Maxwell symmetries and some applications

TL;DR

This paper develops a gauge theory based on Maxwell algebra, extending Poincaré symmetry, and applies it to formulate Maxwell gravity with potential cosmological implications, including a cosmological approximation.

Contribution

It introduces a local gauge theory of Maxwell algebra and constructs Maxwell gravity, integrating additional gauge fields into gravitational theory.

Findings

Maxwell gravity combines Einstein action with a generalized cosmological term.

A cosmological approximation involves two scalar fields from gauge fields.

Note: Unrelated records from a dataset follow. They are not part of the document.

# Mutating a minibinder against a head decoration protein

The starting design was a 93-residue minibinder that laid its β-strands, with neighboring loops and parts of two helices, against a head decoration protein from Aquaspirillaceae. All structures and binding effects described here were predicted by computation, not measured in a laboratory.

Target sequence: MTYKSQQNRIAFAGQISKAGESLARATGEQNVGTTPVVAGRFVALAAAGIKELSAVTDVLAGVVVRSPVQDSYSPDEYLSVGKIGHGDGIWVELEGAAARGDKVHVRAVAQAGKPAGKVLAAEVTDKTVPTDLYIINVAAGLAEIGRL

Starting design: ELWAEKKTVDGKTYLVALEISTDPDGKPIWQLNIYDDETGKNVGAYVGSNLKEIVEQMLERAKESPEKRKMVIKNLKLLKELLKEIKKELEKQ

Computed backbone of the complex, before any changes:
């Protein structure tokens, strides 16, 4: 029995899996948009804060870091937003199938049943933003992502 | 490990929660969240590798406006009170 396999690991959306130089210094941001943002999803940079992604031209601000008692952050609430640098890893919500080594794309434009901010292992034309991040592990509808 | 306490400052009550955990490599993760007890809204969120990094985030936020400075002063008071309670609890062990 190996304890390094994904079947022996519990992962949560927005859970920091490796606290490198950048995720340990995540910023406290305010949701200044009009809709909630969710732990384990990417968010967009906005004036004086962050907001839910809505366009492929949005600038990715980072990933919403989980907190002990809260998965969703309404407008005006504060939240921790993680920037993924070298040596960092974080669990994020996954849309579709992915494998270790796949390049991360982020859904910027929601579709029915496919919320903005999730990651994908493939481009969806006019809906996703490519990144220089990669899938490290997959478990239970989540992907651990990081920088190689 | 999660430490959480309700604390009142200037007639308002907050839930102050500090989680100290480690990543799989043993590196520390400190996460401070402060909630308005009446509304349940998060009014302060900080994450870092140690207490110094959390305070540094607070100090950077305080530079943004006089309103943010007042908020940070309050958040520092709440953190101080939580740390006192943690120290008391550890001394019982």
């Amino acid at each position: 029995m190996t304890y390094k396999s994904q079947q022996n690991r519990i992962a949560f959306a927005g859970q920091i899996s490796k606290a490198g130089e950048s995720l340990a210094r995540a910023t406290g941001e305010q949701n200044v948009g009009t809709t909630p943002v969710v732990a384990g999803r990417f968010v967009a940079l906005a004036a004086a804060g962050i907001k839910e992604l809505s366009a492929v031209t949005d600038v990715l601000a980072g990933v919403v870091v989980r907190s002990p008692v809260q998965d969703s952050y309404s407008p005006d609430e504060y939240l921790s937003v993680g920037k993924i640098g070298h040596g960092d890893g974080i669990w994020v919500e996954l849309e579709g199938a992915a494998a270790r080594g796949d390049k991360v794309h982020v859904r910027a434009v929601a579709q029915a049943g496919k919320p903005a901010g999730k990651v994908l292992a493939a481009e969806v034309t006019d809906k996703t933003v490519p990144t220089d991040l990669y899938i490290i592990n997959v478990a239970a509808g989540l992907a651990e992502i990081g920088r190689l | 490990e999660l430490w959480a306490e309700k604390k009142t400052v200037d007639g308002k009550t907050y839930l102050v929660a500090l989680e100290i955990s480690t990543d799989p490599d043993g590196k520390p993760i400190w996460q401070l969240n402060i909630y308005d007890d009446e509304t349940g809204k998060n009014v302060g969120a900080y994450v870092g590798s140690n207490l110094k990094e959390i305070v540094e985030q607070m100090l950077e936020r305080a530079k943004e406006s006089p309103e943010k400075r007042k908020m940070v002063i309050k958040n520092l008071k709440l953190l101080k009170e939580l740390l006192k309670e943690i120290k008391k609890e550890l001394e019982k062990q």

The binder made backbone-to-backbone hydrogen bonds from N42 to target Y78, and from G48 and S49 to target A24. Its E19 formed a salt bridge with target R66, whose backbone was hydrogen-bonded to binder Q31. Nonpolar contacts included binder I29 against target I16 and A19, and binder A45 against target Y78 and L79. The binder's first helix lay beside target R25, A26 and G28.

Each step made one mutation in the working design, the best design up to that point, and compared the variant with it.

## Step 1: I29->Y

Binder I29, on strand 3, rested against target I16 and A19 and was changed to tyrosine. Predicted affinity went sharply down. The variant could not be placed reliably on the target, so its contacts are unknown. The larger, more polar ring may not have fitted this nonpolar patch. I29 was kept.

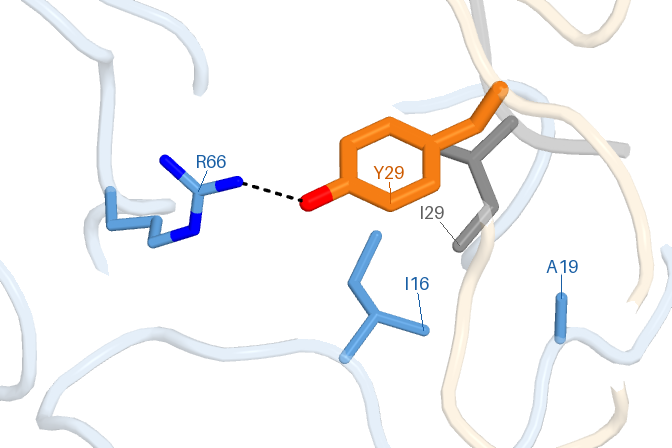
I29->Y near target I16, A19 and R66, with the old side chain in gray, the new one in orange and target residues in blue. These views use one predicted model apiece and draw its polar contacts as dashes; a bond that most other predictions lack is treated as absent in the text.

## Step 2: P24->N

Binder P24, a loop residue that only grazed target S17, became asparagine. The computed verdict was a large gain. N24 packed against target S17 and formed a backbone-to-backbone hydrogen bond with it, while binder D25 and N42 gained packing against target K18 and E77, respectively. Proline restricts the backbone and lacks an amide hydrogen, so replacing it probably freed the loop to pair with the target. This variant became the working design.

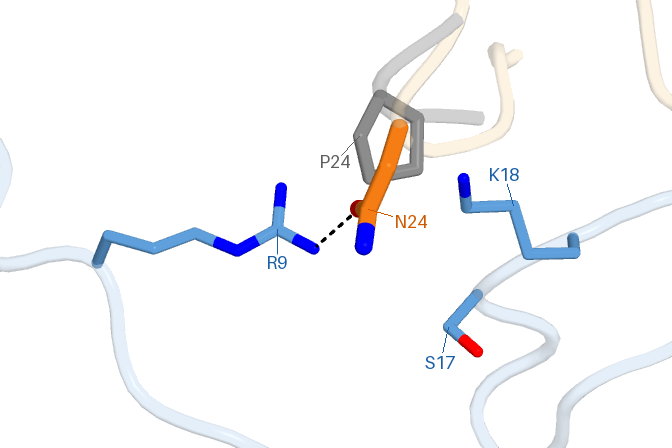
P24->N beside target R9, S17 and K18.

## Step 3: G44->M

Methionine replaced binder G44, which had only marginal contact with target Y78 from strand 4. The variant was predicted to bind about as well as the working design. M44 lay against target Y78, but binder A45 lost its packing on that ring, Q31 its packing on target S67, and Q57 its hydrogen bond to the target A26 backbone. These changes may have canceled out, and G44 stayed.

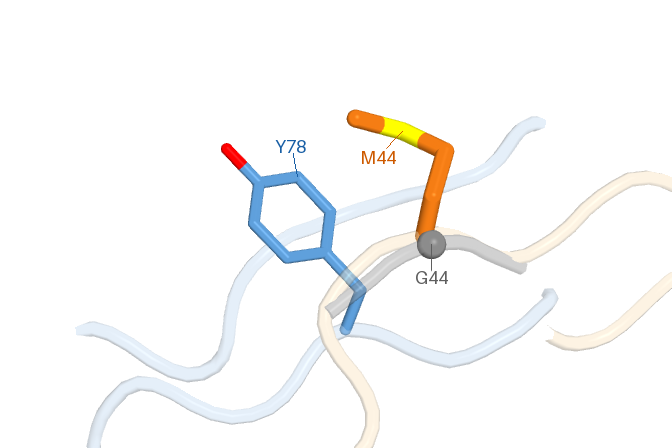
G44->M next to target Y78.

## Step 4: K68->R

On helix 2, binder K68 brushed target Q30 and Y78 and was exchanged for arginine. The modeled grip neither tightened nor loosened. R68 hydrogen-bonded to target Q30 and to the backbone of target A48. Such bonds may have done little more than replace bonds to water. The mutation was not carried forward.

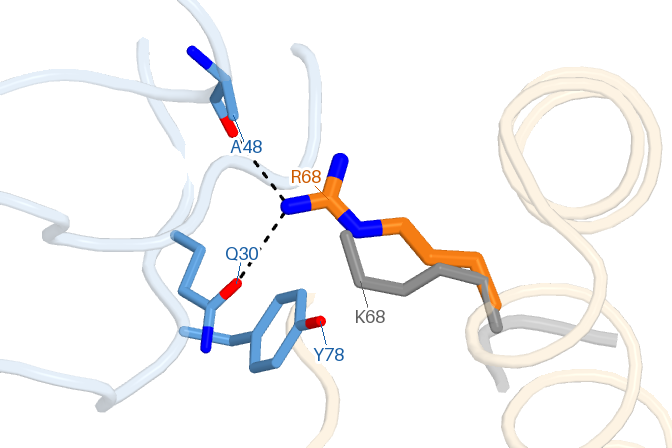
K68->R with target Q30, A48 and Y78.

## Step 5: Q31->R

Framework outlines potential for further theoretical developments.

Abstract

The Maxwell algebra is the result of enlarging the Poincar\'{e} algebra by six additional tensorial Abelian generators that make the fourmomenta non-commutative. We present a local gauge theory based on the Maxwell algebra with vierbein, spin connection and six additional geometric Abelian gauge fields. We apply this geometric framework to the construction of Maxwell gravity, which is described by the Einstein action plus a generalized cosmological term. We mention a Friedman-Robertson-Walker cosmological approximation to the Maxwell gravity field equations, with two scalar fields obtained from the additional gauge fields. Finally, we outline further developments of the Maxwell symmetries framework.